(Stored items from a collection)
━━━

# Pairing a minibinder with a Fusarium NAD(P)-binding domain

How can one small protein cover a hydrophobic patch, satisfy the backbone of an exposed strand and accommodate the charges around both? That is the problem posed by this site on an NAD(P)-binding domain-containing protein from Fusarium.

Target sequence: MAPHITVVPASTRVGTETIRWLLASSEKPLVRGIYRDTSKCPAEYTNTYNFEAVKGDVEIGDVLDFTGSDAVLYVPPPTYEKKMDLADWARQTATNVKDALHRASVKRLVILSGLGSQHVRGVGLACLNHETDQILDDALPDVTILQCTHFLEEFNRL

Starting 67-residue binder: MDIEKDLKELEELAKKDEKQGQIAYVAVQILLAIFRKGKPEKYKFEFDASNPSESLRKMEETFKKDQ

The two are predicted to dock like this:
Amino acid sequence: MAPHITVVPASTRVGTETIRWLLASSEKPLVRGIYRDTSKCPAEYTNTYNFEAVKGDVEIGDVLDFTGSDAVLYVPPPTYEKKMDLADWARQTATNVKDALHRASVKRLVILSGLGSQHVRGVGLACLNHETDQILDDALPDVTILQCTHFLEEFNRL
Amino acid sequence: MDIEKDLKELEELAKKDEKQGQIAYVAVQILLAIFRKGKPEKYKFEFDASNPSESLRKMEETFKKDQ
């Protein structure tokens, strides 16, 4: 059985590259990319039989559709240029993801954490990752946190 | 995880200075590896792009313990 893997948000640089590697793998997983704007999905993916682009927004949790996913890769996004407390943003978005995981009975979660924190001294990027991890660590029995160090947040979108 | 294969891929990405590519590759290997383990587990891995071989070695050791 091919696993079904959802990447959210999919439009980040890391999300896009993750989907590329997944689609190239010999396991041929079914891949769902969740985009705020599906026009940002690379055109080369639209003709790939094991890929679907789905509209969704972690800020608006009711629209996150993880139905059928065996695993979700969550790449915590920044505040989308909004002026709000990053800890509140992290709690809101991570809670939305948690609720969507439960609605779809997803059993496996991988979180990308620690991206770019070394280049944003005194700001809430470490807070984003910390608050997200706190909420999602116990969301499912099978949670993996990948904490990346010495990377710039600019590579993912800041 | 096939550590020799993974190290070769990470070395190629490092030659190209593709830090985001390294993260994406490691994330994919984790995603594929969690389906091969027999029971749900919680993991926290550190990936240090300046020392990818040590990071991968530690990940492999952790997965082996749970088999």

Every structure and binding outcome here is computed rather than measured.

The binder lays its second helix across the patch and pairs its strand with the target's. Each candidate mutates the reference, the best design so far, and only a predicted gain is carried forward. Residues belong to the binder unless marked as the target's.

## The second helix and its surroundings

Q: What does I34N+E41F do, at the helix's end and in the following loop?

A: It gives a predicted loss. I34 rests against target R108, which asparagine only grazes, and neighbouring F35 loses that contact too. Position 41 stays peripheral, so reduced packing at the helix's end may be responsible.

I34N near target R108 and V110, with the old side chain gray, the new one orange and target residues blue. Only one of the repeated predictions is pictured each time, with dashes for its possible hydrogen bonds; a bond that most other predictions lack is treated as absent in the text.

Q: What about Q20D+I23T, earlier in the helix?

━━━

About this task
Produce the entries above once more, identical in every detail.

Response below
# Pairing a minibinder with a Fusarium NAD(P)-binding domain

How can one small protein cover a hydrophobic patch, satisfy the backbone of an exposed strand and accommodate the charges around both? That is the problem posed by this site on an NAD(P)-binding domain-containing protein from Fusarium.

Target sequence: MAPHITVVPASTRVGTETIRWLLASSEKPLVRGIYRDTSKCPAEYTNTYNFEAVKGDVEIGDVLDFTGSDAVLYVPPPTYEKKMDLADWARQTATNVKDALHRASVKRLVILSGLGSQHVRGVGLACLNHETDQILDDALPDVTILQCTHFLEEFNRL

Starting 67-residue binder: MDIEKDLKELEELAKKDEKQGQIAYVAVQILLAIFRKGKPEKYKFEFDASNPSESLRKMEETFKKDQ

The two are predicted to dock like this:
Amino acid sequence: MAPHITVVPASTRVGTETIRWLLASSEKPLVRGIYRDTSKCPAEYTNTYNFEAVKGDVEIGDVLDFTGSDAVLYVPPPTYEKKMDLADWARQTATNVKDALHRASVKRLVILSGLGSQHVRGVGLACLNHETDQILDDALPDVTILQCTHFLEEFNRL
Amino acid sequence: MDIEKDLKELEELAKKDEKQGQIAYVAVQILLAIFRKGKPEKYKFEFDASNPSESLRKMEETFKKDQ
């Protein structure tokens, strides 16, 4: 059985590259990319039989559709240029993801954490990752946190 | 995880200075590896792009313990 893997948000640089590697793998997983704007999905993916682009927004949790996913890769996004407390943003978005995981009975979660924190001294990027991890660590029995160090947040979108 | 294969891929990405590519590759290997383990587990891995071989070695050791 091919696993079904959802990447959210999919439009980040890391999300896009993750989907590329997944689609190239010999396991041929079914891949769902969740985009705020599906026009940002690379055109080369639209003709790939094991890929679907789905509209969704972690800020608006009711629209996150993880139905059928065996695993979700969550790449915590920044505040989308909004002026709000990053800890509140992290709690809101991570809670939305948690609720969507439960609605779809997803059993496996991988979180990308620690991206770019070394280049944003005194700001809430470490807070984003910390608050997200706190909420999602116990969301499912099978949670993996990948904490990346010495990377710039600019590579993912800041 | 096939550590020799993974190290070769990470070395190629490092030659190209593709830090985001390294993260994406490691994330994919984790995603594929969690389906091969027999029971749900919680993991926290550190990936240090300046020392990818040590990071991968530690990940492999952790997965082996749970088999």

Every structure and binding outcome here is computed rather than measured.

The binder lays its second helix across the patch and pairs its strand with the target's. Each candidate mutates the reference, the best design so far, and only a predicted gain is carried forward. Residues belong to the binder unless marked as the target's.

## The second helix and its surroundings

Q: What does I34N+E41F do, at the helix's end and in the following loop?

A: It gives a predicted loss. I34 rests against target R108, which asparagine only grazes, and neighbouring F35 loses that contact too. Position 41 stays peripheral, so reduced packing at the helix's end may be responsible.

I34N near target R108 and V110, with the old side chain gray, the new one orange and target residues blue. Only one of the repeated predictions is pictured each time, with dashes for its possible hydrogen bonds; a bond that most other predictions lack is treated as absent in the text.

Q: What about Q20D+I23T, earlier in the helix?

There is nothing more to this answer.